Como suele suceder en los grandes eventos de los pueblos, la activación comienza en las periferias para luego trasladarse al centro. Así sucedió en América Latina: la lucha comenzó por colectivos campesinos y después hizo carne en estudiantes y obreros de las grandes ciudades. En México, el asalto al cuartel de Madera (1965), clímax de la lucha campesina en el norte, atizó las brasas que incendiaron el 68 en los campus.

A escala global, la lucha por los derechos civiles en Estados Unidos, arraigada en los barrios negros y pobres, incluyendo la Marcha a Washington en la que Martin Luther King pronunció su conocido discurso (“I have a dream”), en 1963, precedió la protesta estudiantil contra la guerra de Vietnam.
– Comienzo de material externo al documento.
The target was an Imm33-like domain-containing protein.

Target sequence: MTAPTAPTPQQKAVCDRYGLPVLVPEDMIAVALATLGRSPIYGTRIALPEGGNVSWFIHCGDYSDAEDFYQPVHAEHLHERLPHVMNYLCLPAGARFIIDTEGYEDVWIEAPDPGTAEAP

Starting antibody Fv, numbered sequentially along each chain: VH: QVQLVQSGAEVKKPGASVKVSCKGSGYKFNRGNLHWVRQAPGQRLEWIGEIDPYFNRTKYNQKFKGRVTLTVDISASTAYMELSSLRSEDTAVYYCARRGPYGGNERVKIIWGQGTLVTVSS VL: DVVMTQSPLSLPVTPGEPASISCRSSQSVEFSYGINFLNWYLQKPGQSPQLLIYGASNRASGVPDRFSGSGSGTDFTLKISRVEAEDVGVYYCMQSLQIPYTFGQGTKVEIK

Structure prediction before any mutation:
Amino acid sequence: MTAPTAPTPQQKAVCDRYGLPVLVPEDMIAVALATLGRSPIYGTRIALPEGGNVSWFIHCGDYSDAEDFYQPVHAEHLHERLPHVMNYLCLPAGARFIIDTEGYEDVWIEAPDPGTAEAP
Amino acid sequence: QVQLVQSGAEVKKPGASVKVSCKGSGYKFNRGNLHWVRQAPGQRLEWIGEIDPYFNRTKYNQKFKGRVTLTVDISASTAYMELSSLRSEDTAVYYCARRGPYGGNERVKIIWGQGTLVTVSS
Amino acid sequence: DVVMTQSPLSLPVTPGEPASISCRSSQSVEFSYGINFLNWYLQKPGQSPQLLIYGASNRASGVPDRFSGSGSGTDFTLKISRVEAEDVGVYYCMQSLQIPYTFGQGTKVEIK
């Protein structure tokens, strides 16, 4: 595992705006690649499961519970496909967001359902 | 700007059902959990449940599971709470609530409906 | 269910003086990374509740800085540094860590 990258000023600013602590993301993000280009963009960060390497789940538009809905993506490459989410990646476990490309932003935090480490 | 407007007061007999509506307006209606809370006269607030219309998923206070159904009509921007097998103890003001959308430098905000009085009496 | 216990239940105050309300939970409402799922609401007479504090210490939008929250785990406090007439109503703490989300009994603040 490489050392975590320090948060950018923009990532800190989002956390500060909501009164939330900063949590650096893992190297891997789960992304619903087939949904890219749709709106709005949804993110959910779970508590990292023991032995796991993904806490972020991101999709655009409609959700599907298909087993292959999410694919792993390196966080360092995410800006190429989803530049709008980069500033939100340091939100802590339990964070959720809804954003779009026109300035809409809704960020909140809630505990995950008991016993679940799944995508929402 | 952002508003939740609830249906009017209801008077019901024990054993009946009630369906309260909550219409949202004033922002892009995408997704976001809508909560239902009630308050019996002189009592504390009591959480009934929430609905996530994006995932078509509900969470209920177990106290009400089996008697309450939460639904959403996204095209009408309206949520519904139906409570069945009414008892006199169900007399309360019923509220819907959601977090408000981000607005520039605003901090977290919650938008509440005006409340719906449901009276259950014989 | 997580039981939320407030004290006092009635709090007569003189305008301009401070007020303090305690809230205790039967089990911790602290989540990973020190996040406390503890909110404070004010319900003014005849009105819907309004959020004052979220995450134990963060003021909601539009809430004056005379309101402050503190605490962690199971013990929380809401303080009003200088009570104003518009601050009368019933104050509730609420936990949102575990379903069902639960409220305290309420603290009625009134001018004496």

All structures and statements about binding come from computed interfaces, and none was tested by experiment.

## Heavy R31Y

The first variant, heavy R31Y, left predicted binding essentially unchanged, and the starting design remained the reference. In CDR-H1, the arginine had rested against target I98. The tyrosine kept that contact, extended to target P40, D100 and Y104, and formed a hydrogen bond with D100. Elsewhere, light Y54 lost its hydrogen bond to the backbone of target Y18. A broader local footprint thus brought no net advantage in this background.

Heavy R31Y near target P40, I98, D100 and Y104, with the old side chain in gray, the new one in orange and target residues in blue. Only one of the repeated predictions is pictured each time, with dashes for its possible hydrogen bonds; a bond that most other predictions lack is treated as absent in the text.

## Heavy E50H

Del mismo modo, la ofensiva del Tet de la guerrilla vietnamita contra las tropas de oposición estadounidenses (iniciada en enero de 1968), desató energías que cuajarían en las grandes ciudades europeas ese mismo año.
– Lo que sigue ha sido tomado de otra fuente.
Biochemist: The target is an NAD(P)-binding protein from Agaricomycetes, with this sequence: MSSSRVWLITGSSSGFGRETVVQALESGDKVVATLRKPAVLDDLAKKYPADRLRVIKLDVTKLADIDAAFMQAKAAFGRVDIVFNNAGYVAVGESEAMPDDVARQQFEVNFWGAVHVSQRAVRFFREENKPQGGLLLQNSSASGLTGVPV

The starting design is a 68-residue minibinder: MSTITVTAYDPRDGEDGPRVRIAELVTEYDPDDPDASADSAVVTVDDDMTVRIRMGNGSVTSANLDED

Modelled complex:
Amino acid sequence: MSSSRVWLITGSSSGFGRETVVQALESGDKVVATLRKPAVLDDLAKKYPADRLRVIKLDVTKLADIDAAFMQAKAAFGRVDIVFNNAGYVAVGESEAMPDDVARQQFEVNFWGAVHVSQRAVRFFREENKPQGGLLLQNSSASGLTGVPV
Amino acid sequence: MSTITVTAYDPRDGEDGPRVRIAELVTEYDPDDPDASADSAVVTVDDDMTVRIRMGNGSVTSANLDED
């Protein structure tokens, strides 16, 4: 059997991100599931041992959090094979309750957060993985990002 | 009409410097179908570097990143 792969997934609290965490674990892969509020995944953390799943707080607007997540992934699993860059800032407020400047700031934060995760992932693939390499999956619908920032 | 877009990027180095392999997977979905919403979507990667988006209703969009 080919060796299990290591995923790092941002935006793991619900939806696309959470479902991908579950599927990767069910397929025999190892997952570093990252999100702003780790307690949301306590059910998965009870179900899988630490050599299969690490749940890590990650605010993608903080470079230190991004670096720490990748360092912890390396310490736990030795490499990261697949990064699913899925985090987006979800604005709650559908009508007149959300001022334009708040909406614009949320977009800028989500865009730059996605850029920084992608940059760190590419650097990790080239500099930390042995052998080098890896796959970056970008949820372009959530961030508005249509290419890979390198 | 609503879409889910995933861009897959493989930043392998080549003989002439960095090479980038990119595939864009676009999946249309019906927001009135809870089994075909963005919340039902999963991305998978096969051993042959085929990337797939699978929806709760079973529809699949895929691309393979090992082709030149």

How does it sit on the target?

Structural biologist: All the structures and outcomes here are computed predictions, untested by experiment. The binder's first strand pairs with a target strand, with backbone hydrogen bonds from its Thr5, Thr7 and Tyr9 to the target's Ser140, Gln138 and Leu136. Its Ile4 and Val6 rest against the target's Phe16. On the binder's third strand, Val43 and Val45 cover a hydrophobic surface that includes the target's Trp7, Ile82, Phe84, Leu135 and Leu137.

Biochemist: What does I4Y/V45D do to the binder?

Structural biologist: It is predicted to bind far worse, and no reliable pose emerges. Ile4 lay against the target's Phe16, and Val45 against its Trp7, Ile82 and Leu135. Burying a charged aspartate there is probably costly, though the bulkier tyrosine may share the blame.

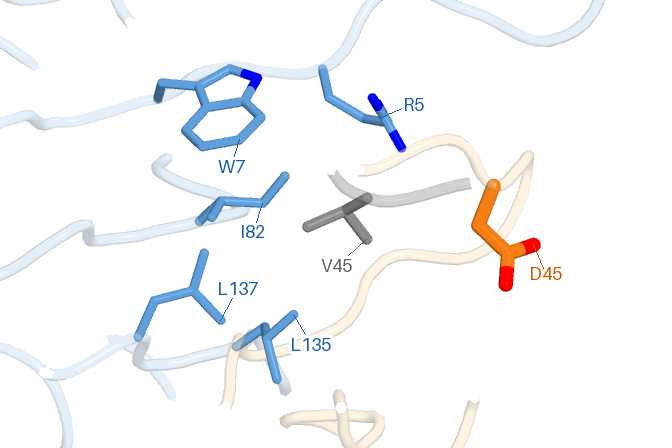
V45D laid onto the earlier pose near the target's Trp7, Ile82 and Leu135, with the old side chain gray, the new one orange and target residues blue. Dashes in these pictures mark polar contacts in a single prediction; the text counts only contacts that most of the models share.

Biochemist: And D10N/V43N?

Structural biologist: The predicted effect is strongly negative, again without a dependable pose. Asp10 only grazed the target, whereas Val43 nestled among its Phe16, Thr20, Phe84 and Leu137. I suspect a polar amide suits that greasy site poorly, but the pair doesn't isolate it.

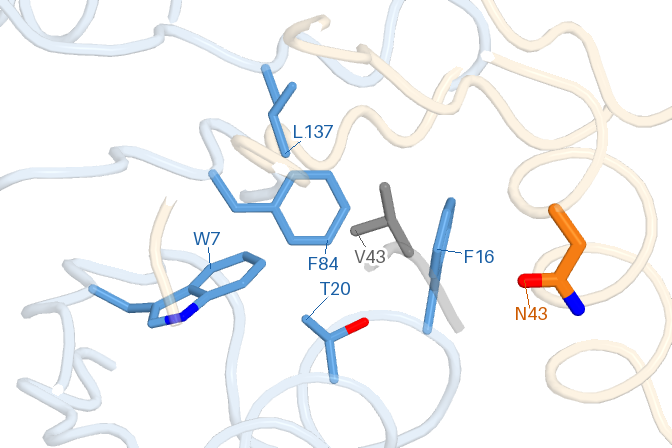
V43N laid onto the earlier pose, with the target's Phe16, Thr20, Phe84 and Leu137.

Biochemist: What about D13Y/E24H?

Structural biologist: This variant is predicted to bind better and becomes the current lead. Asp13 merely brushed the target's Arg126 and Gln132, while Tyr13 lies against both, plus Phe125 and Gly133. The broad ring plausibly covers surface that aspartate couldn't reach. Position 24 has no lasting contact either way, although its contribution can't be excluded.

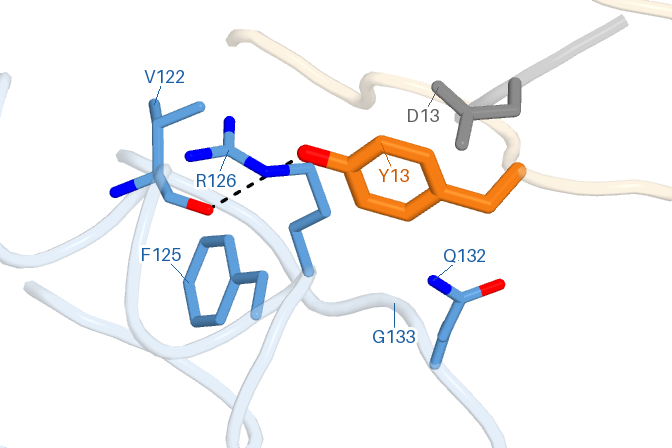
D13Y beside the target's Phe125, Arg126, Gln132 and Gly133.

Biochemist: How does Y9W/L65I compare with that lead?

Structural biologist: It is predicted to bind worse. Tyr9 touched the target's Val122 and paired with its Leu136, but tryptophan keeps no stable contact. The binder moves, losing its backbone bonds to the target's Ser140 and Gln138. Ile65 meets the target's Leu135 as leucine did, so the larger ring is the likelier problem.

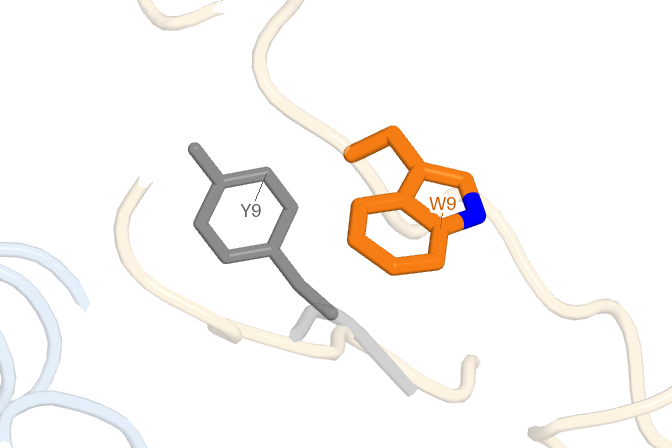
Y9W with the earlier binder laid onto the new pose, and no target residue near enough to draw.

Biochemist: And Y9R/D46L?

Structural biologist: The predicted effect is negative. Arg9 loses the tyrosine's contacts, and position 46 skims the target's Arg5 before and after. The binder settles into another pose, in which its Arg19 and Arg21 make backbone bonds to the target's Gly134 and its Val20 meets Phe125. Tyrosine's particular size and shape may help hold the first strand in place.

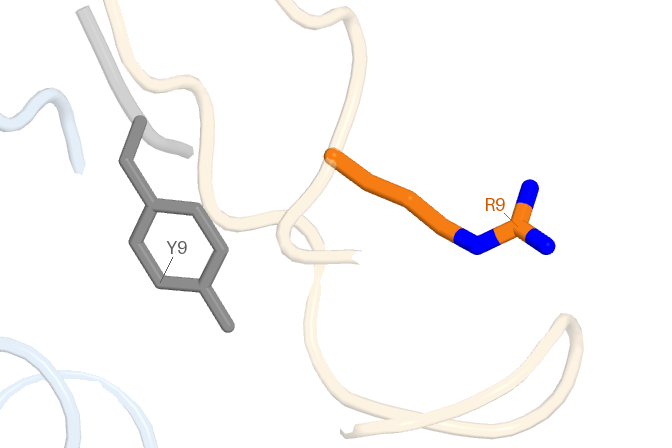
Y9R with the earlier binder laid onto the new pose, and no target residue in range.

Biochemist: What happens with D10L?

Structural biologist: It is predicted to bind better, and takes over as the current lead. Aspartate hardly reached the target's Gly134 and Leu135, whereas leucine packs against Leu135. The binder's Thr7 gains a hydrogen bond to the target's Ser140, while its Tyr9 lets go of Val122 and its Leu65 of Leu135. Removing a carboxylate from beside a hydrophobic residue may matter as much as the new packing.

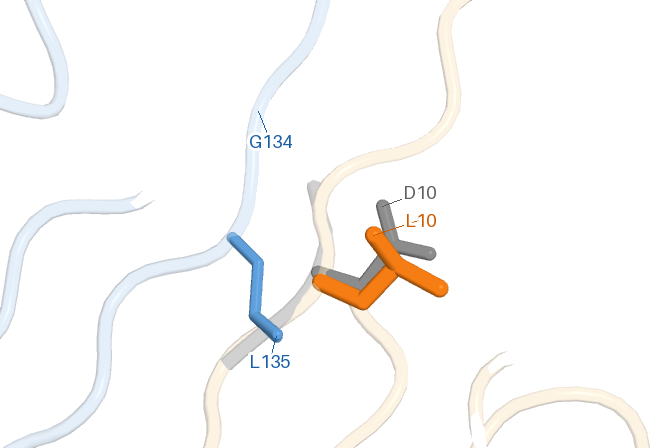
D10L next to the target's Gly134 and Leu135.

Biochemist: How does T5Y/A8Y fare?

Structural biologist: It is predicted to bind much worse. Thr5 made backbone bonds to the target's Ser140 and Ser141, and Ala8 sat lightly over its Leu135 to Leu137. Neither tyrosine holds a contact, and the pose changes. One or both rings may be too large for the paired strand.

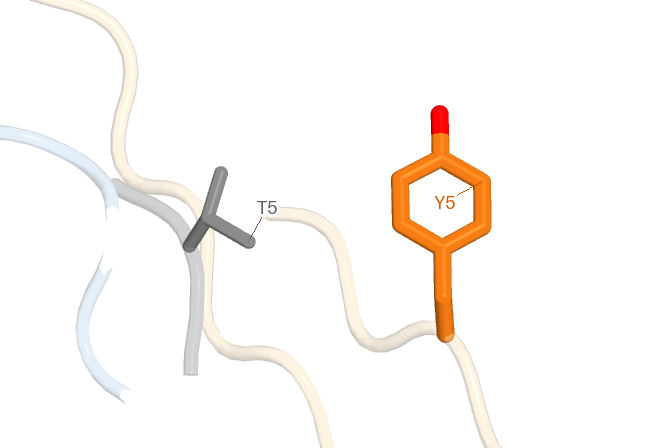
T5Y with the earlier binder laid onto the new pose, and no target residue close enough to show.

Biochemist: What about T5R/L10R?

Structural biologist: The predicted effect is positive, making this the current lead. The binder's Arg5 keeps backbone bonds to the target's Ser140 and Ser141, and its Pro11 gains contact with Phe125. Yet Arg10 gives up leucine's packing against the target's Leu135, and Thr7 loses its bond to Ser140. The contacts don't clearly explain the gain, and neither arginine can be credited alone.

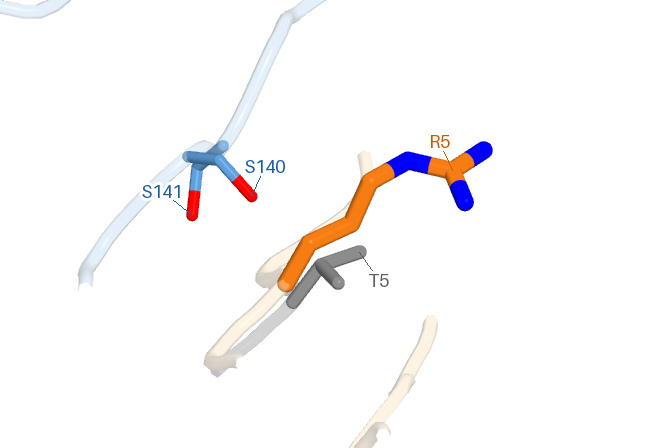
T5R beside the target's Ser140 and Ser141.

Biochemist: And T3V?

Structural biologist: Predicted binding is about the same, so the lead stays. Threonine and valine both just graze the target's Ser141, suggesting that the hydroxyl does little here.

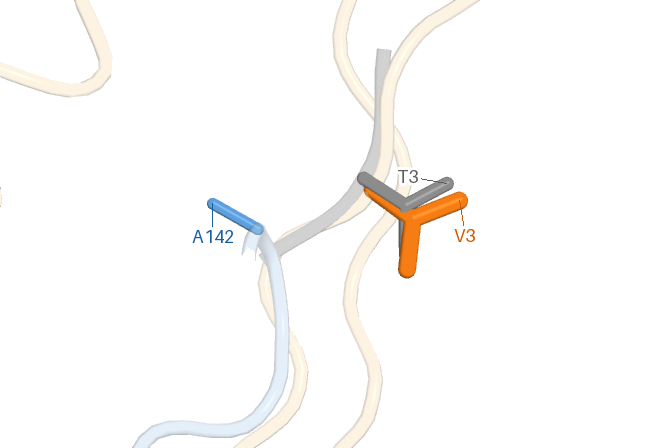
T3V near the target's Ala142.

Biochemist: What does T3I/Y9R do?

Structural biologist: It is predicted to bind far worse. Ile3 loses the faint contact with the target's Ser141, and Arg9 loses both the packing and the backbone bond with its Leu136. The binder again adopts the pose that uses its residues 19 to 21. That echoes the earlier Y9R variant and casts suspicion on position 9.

No se trata ni de leyes de la historia, ni de relaciones mecánicas causa-efecto, sino apenas de constatar hechos concretos que muestran regularidades: lo que se inicia como acciones locales luego se amplifica en escenarios mayores. La resistencia antifranquista recorrió derroteros similares, así como la Primavera Árabe desde 2011.

Es posible que la revuelta popular francesa sea caja de resonancia de un impresionante ciclo de luchas latinoamericano: revuelta en Chile en 2019 y levantamiento indígena en Ecuador el mismo año, sumadas a las protestas populares en Colombia a fines de ese año. El ciclo continuó en 2020 en Perú con movilizaciones que forzaron la renuncia del presidente usurpador Manuel Merino; en 2021 en Colombia poniendo fin al ciclo uribista y en 2022 en Ecuador, pasando por los innumerables bloqueos indígena-campesinos en agosto de 2020 en Bolivia, que impusieron elecciones al gobierno golpista de Jeannine Añez.

No recuerdo un ciclo de luchas tan intenso y extenso en este continente, por lo menos desde la década de 1960. Por la acumulación de experiencias que puedan ser útiles en otras latitudes, quisiera hacer un par de consideraciones.

La primera es que durante las revueltas se crean nuevas organizaciones y se hacen visibles las redes sumergidas en la cotidianeidad que sostienen la vida colectiva. Pero luego existe una tendencia a la disgregación organizativa que impide o dificulta la continuidad de las luchas y la conformación de sujetos colectivos de largo aliento.

En Chile se crearon más de 200 asambleas territoriales, en Ecuador se formó un Parlamento de los Movimientos con cientos de organizaciones y en Colombia se formaron «puntos de resistencia» como espacios territoriales de articulación de los sectores movilizados. Sin embargo, muy pocas de esas experiencias sumamente enriquecedoras se mantienen en pie una vez que la acción colectiva decae, algo que es inevitable porque la población no puede estar indefinidamente en la calle.

En los casos citados, no hubo ni institucionalización ni cooptación de las nuevas organizaciones, sino una suerte de desgaste interno por la falta de perspectivas comunes y la carencia de objetivos de largo plazo. Debe tenerse en cuenta que en las grandes revueltas participan no solo la militancia formada y experimentada, sino sobre todo la «gente común» que muchas veces es la primera vez que sale a la calle a protestar. Aquí estamos ante desafíos inéditos que a menudo no sabemos resolver.

La segunda cuestión es que el sistema intenta desviar el conflicto hacia las urnas, donde la energía colectiva se disuelve ya que es el espacio-tiempo más adecuado para la continuidad de los poderes de arriba abusando del marketing. Sin embargo, el sentido común de la población y la cultura política hegemónica siguen indicando que hay que caminar detrás de las elecciones como la forma de canalizar sus demandas con la esperanza de que sean resueltas.

Hay algunas experiencias en las que ha sido posible darle continuidad a las organizaciones nacidas en las revueltas, y aún superar la natural disgregación que alienta la convocatoria electoral, pero en su conjunto son realidades nada sencillas de transformar.